▽

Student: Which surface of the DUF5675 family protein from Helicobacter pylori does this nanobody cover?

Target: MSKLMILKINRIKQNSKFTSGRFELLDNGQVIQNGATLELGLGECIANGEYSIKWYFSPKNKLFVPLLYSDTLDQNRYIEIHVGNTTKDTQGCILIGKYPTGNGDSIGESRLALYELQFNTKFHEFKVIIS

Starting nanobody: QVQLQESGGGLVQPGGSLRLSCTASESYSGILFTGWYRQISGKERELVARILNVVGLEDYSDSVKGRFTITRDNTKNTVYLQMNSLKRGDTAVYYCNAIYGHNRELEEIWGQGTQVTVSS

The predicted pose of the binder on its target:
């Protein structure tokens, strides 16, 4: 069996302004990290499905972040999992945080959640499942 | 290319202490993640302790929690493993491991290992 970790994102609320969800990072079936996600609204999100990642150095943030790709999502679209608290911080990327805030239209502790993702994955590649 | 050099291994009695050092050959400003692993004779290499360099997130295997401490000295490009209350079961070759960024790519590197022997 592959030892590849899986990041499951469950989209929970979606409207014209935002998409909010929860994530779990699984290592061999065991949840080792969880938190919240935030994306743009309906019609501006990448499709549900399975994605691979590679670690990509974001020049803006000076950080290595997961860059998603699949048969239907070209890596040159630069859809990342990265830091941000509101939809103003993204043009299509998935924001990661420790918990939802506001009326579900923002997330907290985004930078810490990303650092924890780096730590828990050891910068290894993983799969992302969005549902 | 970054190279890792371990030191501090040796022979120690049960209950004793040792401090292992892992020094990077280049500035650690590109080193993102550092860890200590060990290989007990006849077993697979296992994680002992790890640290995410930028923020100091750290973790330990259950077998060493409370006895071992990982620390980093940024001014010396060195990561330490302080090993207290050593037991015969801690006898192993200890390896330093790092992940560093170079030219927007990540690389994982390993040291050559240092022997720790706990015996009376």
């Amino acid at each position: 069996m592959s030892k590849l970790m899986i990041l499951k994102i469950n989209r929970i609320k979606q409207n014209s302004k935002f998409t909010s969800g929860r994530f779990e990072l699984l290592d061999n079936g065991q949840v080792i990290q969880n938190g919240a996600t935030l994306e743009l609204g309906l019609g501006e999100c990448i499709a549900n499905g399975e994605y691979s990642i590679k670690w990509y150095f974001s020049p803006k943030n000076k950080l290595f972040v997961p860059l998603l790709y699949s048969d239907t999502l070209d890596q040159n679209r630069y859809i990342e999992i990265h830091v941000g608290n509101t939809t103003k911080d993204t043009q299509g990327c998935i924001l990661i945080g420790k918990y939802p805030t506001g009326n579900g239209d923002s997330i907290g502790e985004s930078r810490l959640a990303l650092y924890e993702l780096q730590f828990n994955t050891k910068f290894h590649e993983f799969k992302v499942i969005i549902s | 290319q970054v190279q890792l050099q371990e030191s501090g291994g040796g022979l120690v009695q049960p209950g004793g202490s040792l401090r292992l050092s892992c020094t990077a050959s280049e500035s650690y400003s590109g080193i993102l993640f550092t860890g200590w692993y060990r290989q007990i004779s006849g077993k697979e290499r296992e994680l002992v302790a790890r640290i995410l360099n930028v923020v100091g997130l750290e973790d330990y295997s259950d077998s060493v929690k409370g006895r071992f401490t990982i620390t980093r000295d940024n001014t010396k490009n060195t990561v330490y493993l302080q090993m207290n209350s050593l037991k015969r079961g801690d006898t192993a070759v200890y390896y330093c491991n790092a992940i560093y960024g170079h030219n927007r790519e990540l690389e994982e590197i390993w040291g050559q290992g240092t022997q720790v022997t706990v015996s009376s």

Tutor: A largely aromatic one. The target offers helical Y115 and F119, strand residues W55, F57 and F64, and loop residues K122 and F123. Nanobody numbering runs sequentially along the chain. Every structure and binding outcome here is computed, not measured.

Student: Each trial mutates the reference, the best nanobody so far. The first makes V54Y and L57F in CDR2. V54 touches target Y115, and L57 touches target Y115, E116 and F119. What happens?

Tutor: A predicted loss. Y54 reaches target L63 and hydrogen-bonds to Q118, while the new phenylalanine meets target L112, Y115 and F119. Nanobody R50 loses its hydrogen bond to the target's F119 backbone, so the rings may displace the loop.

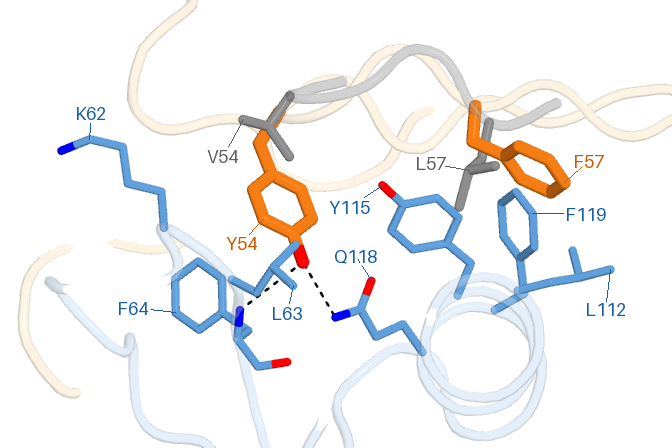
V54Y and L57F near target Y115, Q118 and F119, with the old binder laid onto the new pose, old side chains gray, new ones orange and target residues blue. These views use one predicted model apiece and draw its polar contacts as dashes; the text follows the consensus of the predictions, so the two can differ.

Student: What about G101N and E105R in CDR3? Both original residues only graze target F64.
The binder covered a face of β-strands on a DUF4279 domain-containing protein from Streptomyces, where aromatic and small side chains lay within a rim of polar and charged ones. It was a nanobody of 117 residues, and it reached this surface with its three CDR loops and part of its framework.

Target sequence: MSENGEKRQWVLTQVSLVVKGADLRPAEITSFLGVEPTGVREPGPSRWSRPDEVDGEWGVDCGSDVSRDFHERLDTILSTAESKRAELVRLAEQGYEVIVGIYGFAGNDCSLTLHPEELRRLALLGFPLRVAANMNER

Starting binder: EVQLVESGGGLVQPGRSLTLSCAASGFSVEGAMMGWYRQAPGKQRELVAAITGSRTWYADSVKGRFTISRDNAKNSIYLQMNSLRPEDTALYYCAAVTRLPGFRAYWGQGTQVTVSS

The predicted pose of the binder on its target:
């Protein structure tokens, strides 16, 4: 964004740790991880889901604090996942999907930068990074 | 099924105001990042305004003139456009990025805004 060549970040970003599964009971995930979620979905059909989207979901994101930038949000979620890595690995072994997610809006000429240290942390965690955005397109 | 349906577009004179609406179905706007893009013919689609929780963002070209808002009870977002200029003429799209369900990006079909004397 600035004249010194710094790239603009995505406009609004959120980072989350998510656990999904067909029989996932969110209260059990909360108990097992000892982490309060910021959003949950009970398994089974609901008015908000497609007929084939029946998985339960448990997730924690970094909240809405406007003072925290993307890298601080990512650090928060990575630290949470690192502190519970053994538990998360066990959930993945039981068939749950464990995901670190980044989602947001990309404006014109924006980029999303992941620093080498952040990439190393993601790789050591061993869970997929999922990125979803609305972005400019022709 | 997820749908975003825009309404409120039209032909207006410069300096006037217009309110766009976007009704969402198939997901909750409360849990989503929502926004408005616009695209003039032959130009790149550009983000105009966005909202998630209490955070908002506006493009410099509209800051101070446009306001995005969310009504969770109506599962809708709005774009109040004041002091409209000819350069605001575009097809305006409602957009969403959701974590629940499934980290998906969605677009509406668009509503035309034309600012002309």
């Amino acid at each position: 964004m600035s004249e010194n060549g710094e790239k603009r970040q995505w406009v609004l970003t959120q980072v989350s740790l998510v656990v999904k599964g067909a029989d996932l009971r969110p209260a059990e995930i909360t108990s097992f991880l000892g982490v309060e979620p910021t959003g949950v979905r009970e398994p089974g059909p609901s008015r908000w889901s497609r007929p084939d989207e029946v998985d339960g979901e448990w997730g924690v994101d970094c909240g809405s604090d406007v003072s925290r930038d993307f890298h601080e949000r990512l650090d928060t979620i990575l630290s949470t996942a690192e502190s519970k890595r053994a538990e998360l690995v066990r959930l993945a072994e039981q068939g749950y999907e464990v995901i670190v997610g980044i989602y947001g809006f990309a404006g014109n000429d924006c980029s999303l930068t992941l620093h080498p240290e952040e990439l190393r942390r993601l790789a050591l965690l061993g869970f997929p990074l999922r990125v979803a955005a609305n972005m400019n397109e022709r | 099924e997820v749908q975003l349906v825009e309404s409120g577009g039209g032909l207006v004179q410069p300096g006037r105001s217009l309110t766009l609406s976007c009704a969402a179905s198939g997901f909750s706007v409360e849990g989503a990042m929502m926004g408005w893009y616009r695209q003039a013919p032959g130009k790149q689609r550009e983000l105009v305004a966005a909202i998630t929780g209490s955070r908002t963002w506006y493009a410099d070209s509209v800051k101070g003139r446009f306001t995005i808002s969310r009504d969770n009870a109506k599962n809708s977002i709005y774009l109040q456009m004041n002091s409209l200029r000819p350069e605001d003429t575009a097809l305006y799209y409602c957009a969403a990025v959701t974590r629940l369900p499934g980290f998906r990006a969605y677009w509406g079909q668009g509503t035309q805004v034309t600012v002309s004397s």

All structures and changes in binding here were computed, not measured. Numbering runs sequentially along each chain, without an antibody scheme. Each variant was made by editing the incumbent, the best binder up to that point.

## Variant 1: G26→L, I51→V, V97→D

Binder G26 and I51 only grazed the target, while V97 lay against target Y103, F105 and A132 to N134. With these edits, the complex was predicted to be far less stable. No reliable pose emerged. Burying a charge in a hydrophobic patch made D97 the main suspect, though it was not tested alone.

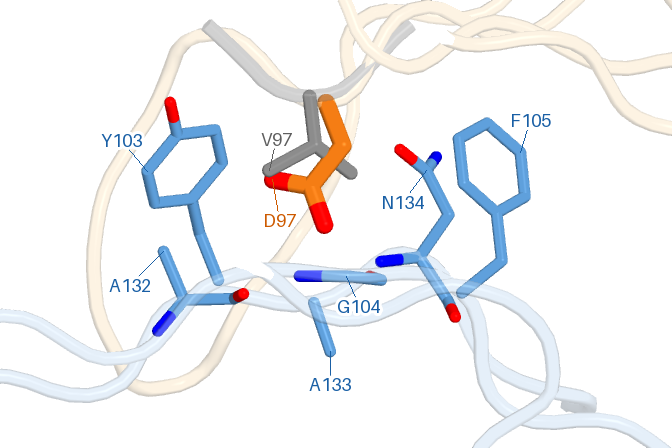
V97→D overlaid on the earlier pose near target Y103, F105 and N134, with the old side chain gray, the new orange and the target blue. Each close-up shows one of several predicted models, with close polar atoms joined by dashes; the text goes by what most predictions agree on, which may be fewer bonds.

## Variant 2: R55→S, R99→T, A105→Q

△

* EXERCISE:
Copy out each line of the data that holds the string "surface".

* OUTPUT BELOW:
Student: Which surface of the DUF5675 family protein from Helicobacter pylori does this nanobody cover?
The binder covered a face of β-strands on a DUF4279 domain-containing protein from Streptomyces, where aromatic and small side chains lay within a rim of polar and charged ones. It was a nanobody of 117 residues, and it reached this surface with its three CDR loops and part of its framework.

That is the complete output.